HUSE - Hospital de Urgência de Sergipe Gov. João Alves Filho — Prova 2023
Sobre Diabetes melitus tipo 2, está INCORRETO:
DM2: Metformina é 1ª linha, mas terapia inicial é individualizada; não 'indistintamente para todos'.
Embora a metformina seja a medicação de primeira linha para a maioria dos pacientes com DM2, a terapia inicial deve ser individualizada. Em casos de hiperglicemia sintomática, A1C muito elevada (>9%) ou presença de doença cardiovascular/renal estabelecida, outras classes de medicamentos (como agonistas de GLP-1 ou insulina) podem ser iniciadas precocemente, ou até mesmo como monoterapia inicial.

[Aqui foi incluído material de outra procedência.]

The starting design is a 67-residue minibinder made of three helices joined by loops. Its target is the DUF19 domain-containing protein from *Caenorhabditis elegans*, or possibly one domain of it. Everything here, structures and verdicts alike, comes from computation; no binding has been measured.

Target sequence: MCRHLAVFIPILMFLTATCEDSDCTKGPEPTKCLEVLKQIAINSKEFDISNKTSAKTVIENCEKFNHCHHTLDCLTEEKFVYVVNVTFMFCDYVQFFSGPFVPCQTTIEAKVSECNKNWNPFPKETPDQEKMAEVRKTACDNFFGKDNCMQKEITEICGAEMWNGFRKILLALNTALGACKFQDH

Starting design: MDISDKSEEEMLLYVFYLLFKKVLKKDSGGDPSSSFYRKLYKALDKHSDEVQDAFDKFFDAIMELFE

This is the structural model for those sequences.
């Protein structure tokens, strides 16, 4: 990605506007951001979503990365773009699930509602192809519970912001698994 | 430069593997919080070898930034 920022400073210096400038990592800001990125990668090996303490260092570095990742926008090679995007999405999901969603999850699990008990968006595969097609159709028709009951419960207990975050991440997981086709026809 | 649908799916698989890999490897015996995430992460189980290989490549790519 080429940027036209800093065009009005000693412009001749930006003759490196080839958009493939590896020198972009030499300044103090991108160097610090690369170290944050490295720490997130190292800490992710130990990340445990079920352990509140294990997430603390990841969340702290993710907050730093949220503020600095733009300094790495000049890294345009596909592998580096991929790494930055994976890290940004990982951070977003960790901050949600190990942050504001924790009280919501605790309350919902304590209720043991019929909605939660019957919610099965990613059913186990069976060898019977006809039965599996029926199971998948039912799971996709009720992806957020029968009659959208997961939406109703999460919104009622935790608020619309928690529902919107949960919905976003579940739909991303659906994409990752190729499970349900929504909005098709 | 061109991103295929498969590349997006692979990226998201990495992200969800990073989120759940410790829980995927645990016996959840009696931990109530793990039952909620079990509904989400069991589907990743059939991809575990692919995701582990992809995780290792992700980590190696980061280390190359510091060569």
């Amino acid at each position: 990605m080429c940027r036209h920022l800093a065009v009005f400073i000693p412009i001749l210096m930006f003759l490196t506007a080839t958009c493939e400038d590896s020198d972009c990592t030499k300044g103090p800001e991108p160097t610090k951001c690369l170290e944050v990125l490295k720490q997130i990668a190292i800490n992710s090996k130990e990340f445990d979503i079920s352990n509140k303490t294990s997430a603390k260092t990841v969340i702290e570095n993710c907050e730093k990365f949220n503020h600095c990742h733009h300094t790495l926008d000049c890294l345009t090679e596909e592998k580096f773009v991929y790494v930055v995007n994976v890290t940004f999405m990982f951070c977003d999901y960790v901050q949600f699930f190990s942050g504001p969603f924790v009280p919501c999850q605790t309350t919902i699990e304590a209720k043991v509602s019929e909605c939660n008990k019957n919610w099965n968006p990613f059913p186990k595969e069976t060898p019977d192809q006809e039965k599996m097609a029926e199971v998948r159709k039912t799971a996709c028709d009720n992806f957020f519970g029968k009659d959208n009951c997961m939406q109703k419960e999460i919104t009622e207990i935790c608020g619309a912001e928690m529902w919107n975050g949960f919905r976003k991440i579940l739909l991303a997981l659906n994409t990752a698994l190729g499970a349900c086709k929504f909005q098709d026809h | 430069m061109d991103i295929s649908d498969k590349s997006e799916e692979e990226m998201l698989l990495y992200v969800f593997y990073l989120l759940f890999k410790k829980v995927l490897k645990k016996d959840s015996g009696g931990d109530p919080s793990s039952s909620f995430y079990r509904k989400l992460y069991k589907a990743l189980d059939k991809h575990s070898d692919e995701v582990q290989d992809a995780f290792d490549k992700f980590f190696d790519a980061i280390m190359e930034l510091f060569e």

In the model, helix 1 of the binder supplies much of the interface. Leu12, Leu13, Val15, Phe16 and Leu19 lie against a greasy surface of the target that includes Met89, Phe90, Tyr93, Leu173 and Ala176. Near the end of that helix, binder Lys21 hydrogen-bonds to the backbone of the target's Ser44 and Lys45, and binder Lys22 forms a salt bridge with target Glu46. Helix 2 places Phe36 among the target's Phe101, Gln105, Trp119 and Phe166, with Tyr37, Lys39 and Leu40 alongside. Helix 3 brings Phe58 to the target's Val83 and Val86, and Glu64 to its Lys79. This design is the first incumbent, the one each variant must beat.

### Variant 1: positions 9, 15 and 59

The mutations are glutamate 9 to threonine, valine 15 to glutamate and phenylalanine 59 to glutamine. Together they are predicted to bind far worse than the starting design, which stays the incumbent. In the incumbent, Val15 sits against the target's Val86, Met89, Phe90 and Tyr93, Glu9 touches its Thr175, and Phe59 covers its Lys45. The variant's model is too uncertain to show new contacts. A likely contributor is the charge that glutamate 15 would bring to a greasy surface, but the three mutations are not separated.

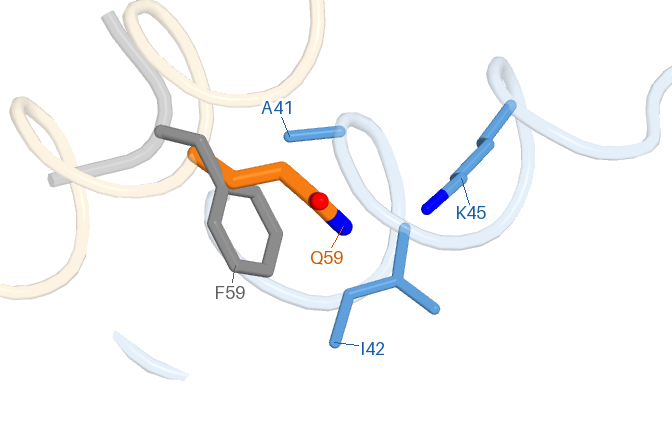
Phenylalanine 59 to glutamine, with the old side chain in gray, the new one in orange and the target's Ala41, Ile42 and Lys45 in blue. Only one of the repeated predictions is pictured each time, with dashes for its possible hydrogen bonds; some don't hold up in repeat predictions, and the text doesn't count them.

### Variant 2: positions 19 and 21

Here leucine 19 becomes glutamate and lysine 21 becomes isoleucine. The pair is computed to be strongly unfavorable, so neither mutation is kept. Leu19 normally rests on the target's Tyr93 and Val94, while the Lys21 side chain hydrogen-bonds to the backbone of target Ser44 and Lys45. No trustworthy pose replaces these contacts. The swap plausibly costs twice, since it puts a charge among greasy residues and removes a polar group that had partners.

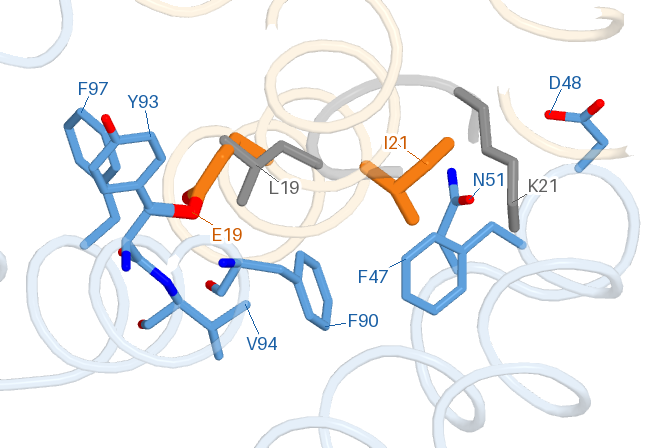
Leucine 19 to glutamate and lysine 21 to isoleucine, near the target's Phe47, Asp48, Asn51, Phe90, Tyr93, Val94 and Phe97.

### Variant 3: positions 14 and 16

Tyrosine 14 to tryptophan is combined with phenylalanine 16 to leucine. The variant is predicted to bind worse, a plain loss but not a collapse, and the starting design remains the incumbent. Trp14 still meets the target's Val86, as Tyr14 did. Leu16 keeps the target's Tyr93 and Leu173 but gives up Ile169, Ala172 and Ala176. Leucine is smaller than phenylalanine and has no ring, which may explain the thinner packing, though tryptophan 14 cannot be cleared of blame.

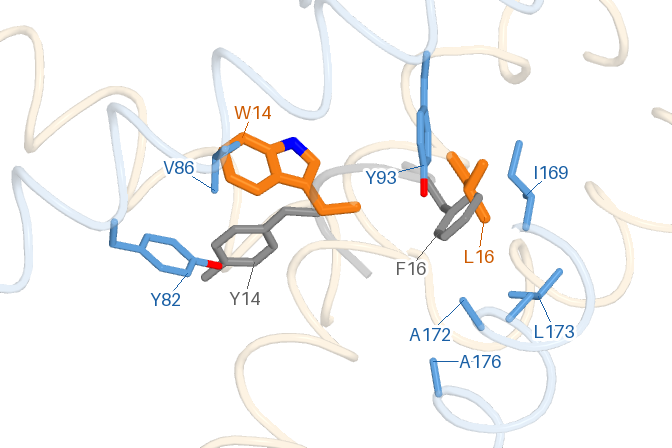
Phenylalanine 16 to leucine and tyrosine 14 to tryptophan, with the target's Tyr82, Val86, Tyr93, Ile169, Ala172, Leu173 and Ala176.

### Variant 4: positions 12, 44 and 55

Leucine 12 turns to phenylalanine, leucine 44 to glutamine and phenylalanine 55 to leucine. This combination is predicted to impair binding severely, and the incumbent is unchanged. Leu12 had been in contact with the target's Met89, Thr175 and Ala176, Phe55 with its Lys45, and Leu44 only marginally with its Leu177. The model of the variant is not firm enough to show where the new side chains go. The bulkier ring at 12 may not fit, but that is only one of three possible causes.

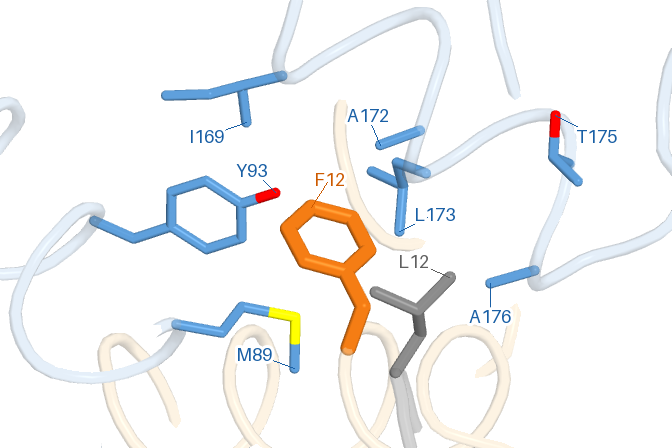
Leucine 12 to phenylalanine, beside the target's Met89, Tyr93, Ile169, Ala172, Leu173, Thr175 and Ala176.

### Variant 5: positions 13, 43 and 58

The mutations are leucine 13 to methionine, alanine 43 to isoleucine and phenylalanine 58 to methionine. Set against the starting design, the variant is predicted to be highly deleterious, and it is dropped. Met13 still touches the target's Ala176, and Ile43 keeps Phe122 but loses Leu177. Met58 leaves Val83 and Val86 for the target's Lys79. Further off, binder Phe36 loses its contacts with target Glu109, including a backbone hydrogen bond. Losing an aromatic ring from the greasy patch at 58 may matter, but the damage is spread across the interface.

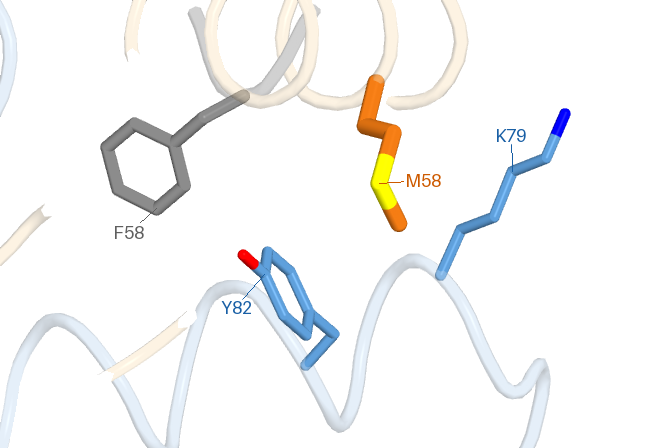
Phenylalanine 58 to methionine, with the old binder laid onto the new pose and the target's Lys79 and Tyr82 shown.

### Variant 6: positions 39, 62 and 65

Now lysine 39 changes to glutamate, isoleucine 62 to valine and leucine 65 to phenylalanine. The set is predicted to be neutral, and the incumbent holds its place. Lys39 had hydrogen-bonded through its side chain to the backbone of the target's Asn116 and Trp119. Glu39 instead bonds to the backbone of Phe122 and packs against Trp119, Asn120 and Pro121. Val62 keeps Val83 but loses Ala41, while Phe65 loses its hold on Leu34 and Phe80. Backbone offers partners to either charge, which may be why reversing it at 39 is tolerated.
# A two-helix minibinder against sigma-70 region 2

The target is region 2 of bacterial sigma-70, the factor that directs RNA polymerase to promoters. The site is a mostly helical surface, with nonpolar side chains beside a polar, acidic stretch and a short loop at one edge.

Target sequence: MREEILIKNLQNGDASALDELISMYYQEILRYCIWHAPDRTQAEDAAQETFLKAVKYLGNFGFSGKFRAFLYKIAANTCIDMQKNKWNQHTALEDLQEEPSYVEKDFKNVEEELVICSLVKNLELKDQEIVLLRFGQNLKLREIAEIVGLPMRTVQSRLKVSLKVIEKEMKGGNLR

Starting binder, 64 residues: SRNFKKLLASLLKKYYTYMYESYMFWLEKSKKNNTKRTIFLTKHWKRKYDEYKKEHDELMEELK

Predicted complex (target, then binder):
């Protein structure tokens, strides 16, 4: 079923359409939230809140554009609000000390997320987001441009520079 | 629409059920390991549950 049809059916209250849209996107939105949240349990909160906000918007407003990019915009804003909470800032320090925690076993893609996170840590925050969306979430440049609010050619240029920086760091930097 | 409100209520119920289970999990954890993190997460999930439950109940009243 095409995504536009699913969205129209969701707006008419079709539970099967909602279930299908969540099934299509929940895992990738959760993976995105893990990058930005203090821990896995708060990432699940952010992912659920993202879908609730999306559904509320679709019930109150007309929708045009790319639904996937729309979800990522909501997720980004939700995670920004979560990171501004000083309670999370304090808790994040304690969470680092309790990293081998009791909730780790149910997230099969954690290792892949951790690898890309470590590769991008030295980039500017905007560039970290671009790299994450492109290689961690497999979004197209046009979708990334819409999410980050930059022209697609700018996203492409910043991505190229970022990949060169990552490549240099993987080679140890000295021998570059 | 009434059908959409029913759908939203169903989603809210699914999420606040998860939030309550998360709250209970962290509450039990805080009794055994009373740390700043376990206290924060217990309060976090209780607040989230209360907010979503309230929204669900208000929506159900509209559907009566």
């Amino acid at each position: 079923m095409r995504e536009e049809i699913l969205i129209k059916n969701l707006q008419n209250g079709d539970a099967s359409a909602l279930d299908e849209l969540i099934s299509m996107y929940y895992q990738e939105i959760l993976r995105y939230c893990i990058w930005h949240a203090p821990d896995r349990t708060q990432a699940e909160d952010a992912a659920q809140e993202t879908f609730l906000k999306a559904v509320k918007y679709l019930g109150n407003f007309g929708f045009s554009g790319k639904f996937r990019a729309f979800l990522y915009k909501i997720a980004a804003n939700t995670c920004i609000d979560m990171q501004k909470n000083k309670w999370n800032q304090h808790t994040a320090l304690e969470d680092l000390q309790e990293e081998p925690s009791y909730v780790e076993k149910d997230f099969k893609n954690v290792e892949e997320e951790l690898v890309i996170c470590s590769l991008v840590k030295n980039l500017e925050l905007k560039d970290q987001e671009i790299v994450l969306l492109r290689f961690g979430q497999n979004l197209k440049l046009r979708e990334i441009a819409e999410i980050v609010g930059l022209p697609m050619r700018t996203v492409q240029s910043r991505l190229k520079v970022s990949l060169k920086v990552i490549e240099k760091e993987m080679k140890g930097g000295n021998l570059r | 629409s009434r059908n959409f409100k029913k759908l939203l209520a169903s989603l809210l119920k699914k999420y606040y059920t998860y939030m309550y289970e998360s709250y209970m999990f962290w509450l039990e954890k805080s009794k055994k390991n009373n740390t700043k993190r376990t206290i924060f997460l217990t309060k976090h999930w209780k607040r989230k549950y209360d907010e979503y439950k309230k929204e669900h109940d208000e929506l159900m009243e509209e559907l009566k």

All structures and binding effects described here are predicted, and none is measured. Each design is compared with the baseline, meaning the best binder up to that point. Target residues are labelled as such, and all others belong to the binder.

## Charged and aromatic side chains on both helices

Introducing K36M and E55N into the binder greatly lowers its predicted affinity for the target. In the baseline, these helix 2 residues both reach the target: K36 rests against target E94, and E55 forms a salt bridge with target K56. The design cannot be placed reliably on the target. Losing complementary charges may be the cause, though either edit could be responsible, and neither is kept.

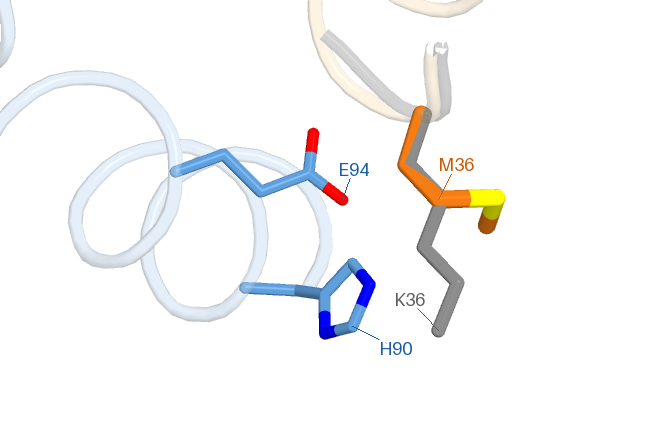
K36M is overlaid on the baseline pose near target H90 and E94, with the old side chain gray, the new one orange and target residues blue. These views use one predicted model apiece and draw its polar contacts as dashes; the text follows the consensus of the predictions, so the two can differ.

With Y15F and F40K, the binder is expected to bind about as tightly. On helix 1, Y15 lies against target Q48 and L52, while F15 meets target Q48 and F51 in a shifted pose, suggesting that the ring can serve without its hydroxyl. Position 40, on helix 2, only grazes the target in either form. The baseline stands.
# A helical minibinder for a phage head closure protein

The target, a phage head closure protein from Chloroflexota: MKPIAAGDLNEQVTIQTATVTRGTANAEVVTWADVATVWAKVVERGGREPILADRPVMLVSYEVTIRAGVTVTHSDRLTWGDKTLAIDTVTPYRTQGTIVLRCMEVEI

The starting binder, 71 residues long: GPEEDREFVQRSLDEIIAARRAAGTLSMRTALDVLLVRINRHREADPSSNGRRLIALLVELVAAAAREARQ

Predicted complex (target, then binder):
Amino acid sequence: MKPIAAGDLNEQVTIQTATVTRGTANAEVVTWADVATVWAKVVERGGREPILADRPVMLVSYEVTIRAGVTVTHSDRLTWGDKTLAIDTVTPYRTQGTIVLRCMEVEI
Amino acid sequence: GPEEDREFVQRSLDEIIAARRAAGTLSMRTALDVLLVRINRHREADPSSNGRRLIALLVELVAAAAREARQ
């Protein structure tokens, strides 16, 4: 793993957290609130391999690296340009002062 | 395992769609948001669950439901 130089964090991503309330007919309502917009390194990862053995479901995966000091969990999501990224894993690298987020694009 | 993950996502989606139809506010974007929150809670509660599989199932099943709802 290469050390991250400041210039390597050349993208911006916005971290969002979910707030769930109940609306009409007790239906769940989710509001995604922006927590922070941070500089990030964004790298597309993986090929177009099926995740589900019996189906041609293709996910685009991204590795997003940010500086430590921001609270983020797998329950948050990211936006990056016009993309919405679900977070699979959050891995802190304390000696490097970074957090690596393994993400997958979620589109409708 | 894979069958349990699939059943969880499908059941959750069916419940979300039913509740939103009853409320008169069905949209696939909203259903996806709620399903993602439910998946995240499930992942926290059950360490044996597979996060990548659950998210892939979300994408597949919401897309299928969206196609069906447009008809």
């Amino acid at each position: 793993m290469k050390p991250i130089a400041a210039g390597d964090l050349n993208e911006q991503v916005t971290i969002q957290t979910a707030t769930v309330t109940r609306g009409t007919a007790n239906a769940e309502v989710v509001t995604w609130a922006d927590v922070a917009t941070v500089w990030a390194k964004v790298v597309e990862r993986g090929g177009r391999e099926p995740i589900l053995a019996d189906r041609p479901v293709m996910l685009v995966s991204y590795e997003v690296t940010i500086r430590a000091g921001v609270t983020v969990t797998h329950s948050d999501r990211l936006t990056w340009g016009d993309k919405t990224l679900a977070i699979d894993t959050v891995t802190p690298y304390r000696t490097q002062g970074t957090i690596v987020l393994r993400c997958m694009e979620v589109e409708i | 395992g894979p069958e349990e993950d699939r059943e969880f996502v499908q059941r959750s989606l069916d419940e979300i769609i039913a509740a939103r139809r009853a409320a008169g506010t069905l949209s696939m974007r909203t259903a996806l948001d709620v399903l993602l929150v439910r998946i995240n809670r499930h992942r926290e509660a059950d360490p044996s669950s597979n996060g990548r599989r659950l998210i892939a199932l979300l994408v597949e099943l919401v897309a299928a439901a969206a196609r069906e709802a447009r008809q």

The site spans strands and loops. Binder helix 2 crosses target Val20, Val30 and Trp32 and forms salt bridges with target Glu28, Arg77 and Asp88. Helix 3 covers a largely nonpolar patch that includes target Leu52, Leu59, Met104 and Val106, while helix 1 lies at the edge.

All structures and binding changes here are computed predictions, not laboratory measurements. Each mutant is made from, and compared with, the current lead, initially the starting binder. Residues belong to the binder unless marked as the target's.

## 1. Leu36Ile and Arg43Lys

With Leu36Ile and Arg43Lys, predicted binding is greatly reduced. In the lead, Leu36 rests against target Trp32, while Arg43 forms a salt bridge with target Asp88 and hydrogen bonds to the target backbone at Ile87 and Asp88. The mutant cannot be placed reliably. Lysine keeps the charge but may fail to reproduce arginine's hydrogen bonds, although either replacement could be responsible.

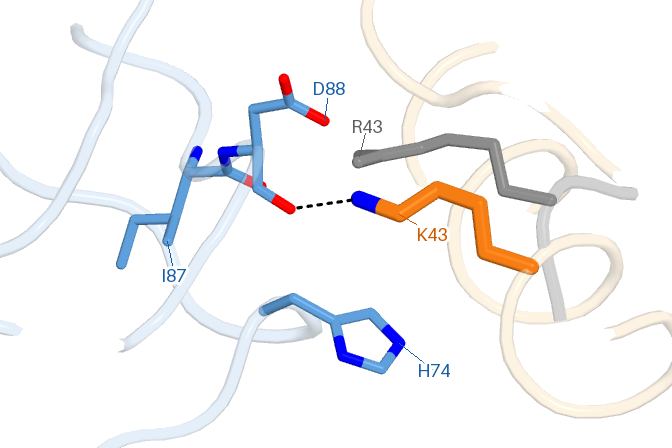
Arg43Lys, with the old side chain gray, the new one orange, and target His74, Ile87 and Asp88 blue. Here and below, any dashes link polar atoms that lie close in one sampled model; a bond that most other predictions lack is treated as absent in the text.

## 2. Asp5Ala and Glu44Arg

O Diabetes Mellitus Tipo 2 (DM2) é uma doença metabólica crônica caracterizada por hiperglicemia resultante de defeitos na secreção de insulina, na ação da insulina ou em ambos. Sua prevalência tem aumentado globalmente, tornando-se um dos maiores desafios de saúde pública. A importância clínica reside nas suas complicações micro e macrovasculares, que podem levar a cegueira, insuficiência renal, amputações e doenças cardiovasculares, reduzindo a qualidade e expectativa de vida dos pacientes. A fisiopatologia do DM2 envolve resistência à insulina nos tecidos periféricos (músculo, fígado, tecido adiposo) e disfunção das células beta pancreáticas, que se tornam incapazes de produzir insulina suficiente para superar a resistência. O diagnóstico é feito pela medição da glicemia de jejum, teste oral de tolerância à glicose ou hemoglobina glicada (A1C). A suspeita deve surgir em indivíduos com fatores de risco como obesidade, sedentarismo, histórico familiar e idade avançada. O tratamento do DM2 é multifacetado, iniciando com modificações no estilo de vida (dieta e exercícios) e, para a maioria, progressão para terapia medicamentosa. A metformina é a primeira linha, mas a escolha da terapia subsequente e inicial em casos específicos é individualizada, considerando A1C, comorbidades (especialmente cardiorrenais) e risco de hipoglicemia. O prognóstico depende do controle glicêmico, manejo das comorbidades e prevenção de complicações, exigindo acompanhamento contínuo e educação do paciente.
A metformina é geralmente a medicação de primeira linha para o DM2 devido à sua eficácia na redução da glicemia, baixo risco de hipoglicemia, potencial benefício cardiovascular e custo-efetividade, sendo iniciada junto com modificações no estilo de vida.
Os níveis alvo de A1C devem ser individualizados, considerando fatores como idade, comorbidades, risco de hipoglicemia, duração da doença e expectativa de vida. Para a maioria, uma meta de A1C ≤7,0% é razoável, mas pode ser mais flexível em idosos ou mais rigorosa em pacientes jovens sem comorbidades.
Insulina ou agonistas de GLP-1 podem ser indicados como terapia inicial em pacientes com DM2 que apresentam hiperglicemia sintomática (ex: perda de peso, poliúria), níveis de A1C muito elevados (>9-10%) ou evidência de doença cardiovascular aterosclerótica, insuficiência cardíaca ou doença renal crônica.